(INFORMATION PROVIDED)

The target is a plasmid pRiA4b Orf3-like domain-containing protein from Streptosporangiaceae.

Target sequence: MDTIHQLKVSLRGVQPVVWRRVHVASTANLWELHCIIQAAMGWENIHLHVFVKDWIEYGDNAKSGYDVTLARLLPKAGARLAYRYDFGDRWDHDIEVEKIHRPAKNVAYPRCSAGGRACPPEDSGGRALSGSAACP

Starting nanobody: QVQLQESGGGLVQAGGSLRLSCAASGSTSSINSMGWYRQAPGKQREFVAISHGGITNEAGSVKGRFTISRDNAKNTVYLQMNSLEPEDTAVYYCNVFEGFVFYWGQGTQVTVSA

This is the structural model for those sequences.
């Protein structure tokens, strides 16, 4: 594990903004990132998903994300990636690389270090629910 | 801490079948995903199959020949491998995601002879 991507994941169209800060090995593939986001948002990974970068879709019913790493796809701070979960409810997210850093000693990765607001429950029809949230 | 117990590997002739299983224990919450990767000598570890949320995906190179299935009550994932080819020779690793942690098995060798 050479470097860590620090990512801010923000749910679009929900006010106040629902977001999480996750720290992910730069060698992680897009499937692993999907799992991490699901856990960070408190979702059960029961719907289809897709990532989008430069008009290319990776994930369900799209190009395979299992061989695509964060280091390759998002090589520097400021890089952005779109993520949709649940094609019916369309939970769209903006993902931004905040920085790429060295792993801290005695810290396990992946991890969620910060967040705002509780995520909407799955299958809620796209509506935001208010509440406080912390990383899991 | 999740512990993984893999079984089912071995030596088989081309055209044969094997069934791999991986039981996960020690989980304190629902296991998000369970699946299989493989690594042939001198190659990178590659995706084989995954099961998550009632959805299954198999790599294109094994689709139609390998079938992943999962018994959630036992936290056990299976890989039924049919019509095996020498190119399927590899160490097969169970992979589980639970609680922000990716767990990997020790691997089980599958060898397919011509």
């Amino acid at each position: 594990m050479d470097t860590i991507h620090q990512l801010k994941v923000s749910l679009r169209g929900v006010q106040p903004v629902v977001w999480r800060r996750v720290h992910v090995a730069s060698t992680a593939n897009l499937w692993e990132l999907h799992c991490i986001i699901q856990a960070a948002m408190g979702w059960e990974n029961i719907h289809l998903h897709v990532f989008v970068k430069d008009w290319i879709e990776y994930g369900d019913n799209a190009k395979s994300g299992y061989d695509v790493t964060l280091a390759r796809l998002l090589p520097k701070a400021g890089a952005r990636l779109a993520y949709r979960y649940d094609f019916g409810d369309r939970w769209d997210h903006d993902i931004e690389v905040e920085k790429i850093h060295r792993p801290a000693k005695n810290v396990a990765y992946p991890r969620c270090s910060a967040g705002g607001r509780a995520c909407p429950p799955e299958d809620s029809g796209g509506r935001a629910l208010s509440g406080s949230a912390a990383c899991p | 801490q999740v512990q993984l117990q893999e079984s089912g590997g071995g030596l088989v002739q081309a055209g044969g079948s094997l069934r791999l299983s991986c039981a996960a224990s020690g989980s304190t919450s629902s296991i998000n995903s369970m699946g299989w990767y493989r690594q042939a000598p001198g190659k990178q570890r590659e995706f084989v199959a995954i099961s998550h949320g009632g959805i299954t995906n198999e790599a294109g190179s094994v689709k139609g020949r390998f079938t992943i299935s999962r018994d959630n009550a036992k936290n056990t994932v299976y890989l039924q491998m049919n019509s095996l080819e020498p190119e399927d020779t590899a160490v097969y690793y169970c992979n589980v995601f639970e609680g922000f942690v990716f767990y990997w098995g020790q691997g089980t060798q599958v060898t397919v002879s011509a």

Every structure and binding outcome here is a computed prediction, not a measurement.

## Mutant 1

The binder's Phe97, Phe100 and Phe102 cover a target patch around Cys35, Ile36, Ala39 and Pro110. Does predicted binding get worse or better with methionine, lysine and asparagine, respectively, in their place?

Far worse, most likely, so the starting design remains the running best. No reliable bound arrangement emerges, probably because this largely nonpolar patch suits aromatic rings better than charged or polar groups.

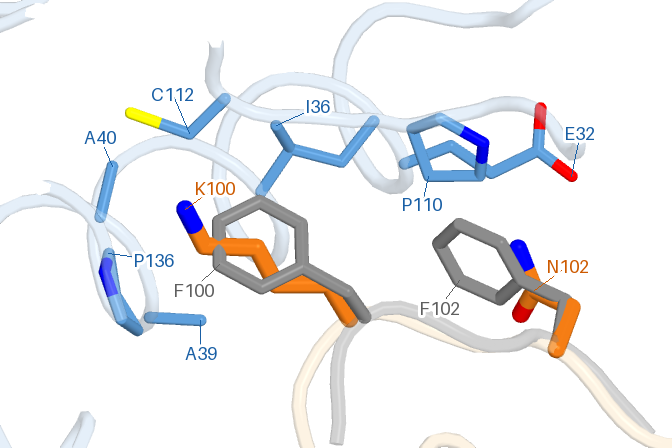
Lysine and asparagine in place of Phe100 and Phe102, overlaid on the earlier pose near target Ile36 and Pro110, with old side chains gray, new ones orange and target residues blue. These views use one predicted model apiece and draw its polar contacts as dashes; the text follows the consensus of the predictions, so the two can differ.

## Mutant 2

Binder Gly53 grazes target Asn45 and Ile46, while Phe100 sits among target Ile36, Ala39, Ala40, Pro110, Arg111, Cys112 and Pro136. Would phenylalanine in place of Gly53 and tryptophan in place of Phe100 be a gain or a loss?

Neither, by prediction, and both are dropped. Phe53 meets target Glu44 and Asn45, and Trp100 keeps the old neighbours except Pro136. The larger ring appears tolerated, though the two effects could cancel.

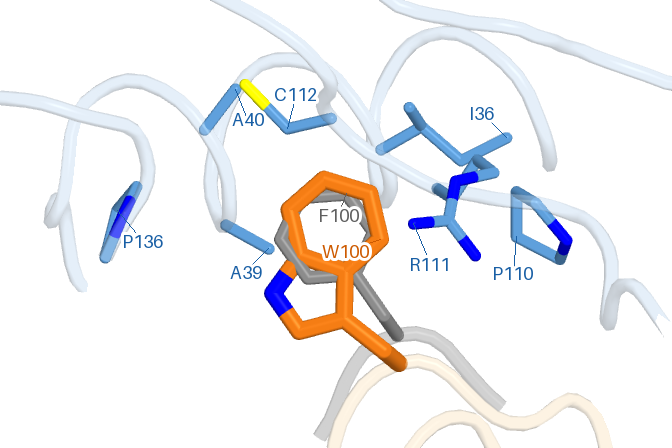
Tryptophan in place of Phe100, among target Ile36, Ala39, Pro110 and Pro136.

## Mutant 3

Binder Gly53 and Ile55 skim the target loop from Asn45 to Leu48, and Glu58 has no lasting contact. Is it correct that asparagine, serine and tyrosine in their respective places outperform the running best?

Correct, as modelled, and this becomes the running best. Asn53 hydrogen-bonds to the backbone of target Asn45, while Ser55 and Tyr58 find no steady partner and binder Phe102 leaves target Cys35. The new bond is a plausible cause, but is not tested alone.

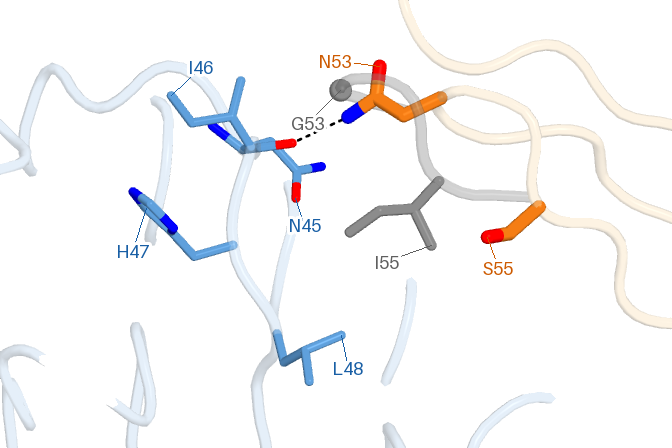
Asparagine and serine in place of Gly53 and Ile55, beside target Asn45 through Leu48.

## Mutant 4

(End INFORMATION PROVIDED)

■ HOW TO COMPLETE THIS TASK
Everything from the line with "Tryptophan in place of Phe100, among" through the line with "Binder Gly53 and" in the listing above must be retyped exactly, with nothing added.

■ ANSWER SECTION
Tryptophan in place of Phe100, among target Ile36, Ala39, Pro110 and Pro136.

## Mutant 3

Binder Gly53 and Ile55 skim the target loop from Asn45 to Leu48, and Glu58 has no lasting contact. Is it correct that asparagine, serine and tyrosine in their respective places outperform the running best?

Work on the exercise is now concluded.